# Supplied records
--------

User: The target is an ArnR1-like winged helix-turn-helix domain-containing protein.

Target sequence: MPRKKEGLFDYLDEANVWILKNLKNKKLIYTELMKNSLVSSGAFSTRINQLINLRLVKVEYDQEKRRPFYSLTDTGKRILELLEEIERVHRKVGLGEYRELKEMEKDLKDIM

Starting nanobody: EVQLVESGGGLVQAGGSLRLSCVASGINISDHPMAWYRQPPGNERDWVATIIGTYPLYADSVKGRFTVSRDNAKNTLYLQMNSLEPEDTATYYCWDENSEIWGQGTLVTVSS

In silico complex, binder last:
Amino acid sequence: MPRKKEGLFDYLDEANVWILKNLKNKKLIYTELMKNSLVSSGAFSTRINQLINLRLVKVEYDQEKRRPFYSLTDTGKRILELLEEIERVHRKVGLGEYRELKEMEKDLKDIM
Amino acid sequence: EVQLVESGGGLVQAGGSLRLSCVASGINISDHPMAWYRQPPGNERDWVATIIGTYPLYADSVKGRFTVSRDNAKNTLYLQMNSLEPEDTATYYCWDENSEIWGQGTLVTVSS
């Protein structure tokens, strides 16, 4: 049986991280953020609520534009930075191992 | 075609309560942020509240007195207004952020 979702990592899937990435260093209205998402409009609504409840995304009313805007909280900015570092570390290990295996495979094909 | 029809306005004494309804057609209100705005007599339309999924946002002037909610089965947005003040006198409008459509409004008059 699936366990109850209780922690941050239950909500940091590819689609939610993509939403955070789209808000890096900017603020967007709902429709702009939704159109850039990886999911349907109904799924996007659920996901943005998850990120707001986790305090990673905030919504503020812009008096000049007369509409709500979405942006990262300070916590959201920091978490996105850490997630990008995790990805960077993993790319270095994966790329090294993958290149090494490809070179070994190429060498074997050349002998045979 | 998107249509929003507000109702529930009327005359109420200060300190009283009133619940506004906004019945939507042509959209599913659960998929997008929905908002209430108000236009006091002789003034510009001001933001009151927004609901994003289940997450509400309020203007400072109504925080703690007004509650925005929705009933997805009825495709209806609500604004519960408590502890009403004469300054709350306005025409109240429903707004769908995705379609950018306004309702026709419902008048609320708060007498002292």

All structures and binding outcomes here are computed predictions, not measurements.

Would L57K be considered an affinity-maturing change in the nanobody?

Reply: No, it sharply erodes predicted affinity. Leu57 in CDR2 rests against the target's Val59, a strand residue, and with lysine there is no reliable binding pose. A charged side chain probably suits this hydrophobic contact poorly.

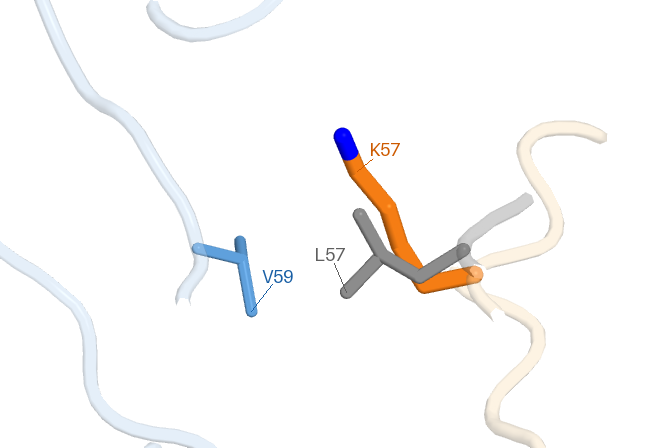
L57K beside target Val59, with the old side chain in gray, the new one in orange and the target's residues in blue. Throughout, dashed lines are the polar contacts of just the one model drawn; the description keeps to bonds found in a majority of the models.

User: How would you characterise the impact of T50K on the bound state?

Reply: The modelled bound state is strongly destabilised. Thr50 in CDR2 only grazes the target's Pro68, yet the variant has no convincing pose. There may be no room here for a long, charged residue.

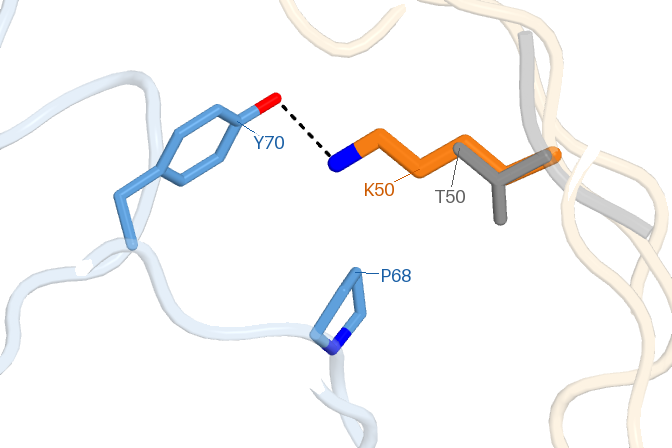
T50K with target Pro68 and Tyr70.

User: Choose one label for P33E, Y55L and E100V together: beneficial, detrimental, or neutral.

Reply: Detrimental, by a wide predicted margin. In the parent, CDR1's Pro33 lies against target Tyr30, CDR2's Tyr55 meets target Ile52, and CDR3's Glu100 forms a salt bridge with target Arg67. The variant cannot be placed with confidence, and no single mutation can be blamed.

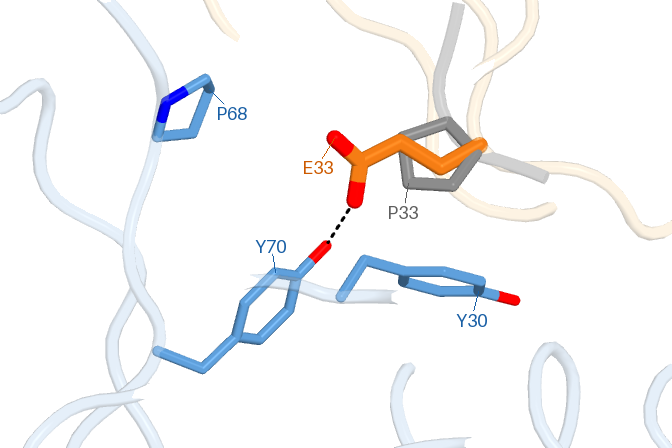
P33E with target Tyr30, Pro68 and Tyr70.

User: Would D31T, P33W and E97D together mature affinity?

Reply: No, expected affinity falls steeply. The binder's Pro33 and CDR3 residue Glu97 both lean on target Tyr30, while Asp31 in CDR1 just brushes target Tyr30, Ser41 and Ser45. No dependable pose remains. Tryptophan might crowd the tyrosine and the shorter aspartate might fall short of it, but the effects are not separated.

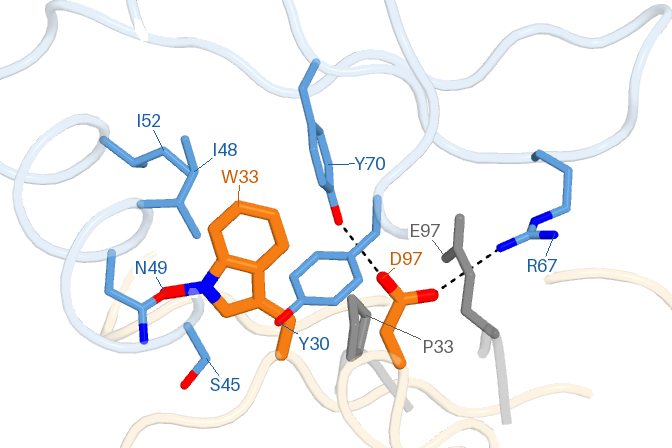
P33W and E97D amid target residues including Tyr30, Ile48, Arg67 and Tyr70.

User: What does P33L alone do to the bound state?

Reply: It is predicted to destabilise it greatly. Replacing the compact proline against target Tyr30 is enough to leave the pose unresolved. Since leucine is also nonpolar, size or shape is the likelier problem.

--------

# What is being asked
Copy the material verbatim. The pictures are not part of the copy.

# Problem solution
User: The target is an ArnR1-like winged helix-turn-helix domain-containing protein.

Target sequence: MPRKKEGLFDYLDEANVWILKNLKNKKLIYTELMKNSLVSSGAFSTRINQLINLRLVKVEYDQEKRRPFYSLTDTGKRILELLEEIERVHRKVGLGEYRELKEMEKDLKDIM

Starting nanobody: EVQLVESGGGLVQAGGSLRLSCVASGINISDHPMAWYRQPPGNERDWVATIIGTYPLYADSVKGRFTVSRDNAKNTLYLQMNSLEPEDTATYYCWDENSEIWGQGTLVTVSS

In silico complex, binder last:
Amino acid sequence: MPRKKEGLFDYLDEANVWILKNLKNKKLIYTELMKNSLVSSGAFSTRINQLINLRLVKVEYDQEKRRPFYSLTDTGKRILELLEEIERVHRKVGLGEYRELKEMEKDLKDIM
Amino acid sequence: EVQLVESGGGLVQAGGSLRLSCVASGINISDHPMAWYRQPPGNERDWVATIIGTYPLYADSVKGRFTVSRDNAKNTLYLQMNSLEPEDTATYYCWDENSEIWGQGTLVTVSS
């Protein structure tokens, strides 16, 4: 049986991280953020609520534009930075191992 | 075609309560942020509240007195207004952020 979702990592899937990435260093209205998402409009609504409840995304009313805007909280900015570092570390290990295996495979094909 | 029809306005004494309804057609209100705005007599339309999924946002002037909610089965947005003040006198409008459509409004008059 699936366990109850209780922690941050239950909500940091590819689609939610993509939403955070789209808000890096900017603020967007709902429709702009939704159109850039990886999911349907109904799924996007659920996901943005998850990120707001986790305090990673905030919504503020812009008096000049007369509409709500979405942006990262300070916590959201920091978490996105850490997630990008995790990805960077993993790319270095994966790329090294993958290149090494490809070179070994190429060498074997050349002998045979 | 998107249509929003507000109702529930009327005359109420200060300190009283009133619940506004906004019945939507042509959209599913659960998929997008929905908002209430108000236009006091002789003034510009001001933001009151927004609901994003289940997450509400309020203007400072109504925080703690007004509650925005929705009933997805009825495709209806609500604004519960408590502890009403004469300054709350306005025409109240429903707004769908995705379609950018306004309702026709419902008048609320708060007498002292």

All structures and binding outcomes here are computed predictions, not measurements.

Would L57K be considered an affinity-maturing change in the nanobody?

Reply: No, it sharply erodes predicted affinity. Leu57 in CDR2 rests against the target's Val59, a strand residue, and with lysine there is no reliable binding pose. A charged side chain probably suits this hydrophobic contact poorly.

L57K beside target Val59, with the old side chain in gray, the new one in orange and the target's residues in blue. Throughout, dashed lines are the polar contacts of just the one model drawn; the description keeps to bonds found in a majority of the models.

User: How would you characterise the impact of T50K on the bound state?

Reply: The modelled bound state is strongly destabilised. Thr50 in CDR2 only grazes the target's Pro68, yet the variant has no convincing pose. There may be no room here for a long, charged residue.

T50K with target Pro68 and Tyr70.

User: Choose one label for P33E, Y55L and E100V together: beneficial, detrimental, or neutral.

Reply: Detrimental, by a wide predicted margin. In the parent, CDR1's Pro33 lies against target Tyr30, CDR2's Tyr55 meets target Ile52, and CDR3's Glu100 forms a salt bridge with target Arg67. The variant cannot be placed with confidence, and no single mutation can be blamed.

P33E with target Tyr30, Pro68 and Tyr70.

User: Would D31T, P33W and E97D together mature affinity?

Reply: No, expected affinity falls steeply. The binder's Pro33 and CDR3 residue Glu97 both lean on target Tyr30, while Asp31 in CDR1 just brushes target Tyr30, Ser41 and Ser45. No dependable pose remains. Tryptophan might crowd the tyrosine and the shorter aspartate might fall short of it, but the effects are not separated.

P33W and E97D amid target residues including Tyr30, Ile48, Arg67 and Tyr70.

User: What does P33L alone do to the bound state?

Reply: It is predicted to destabilise it greatly. Replacing the compact proline against target Tyr30 is enough to leave the pose unresolved. Since leucine is also nonpolar, size or shape is the likelier problem.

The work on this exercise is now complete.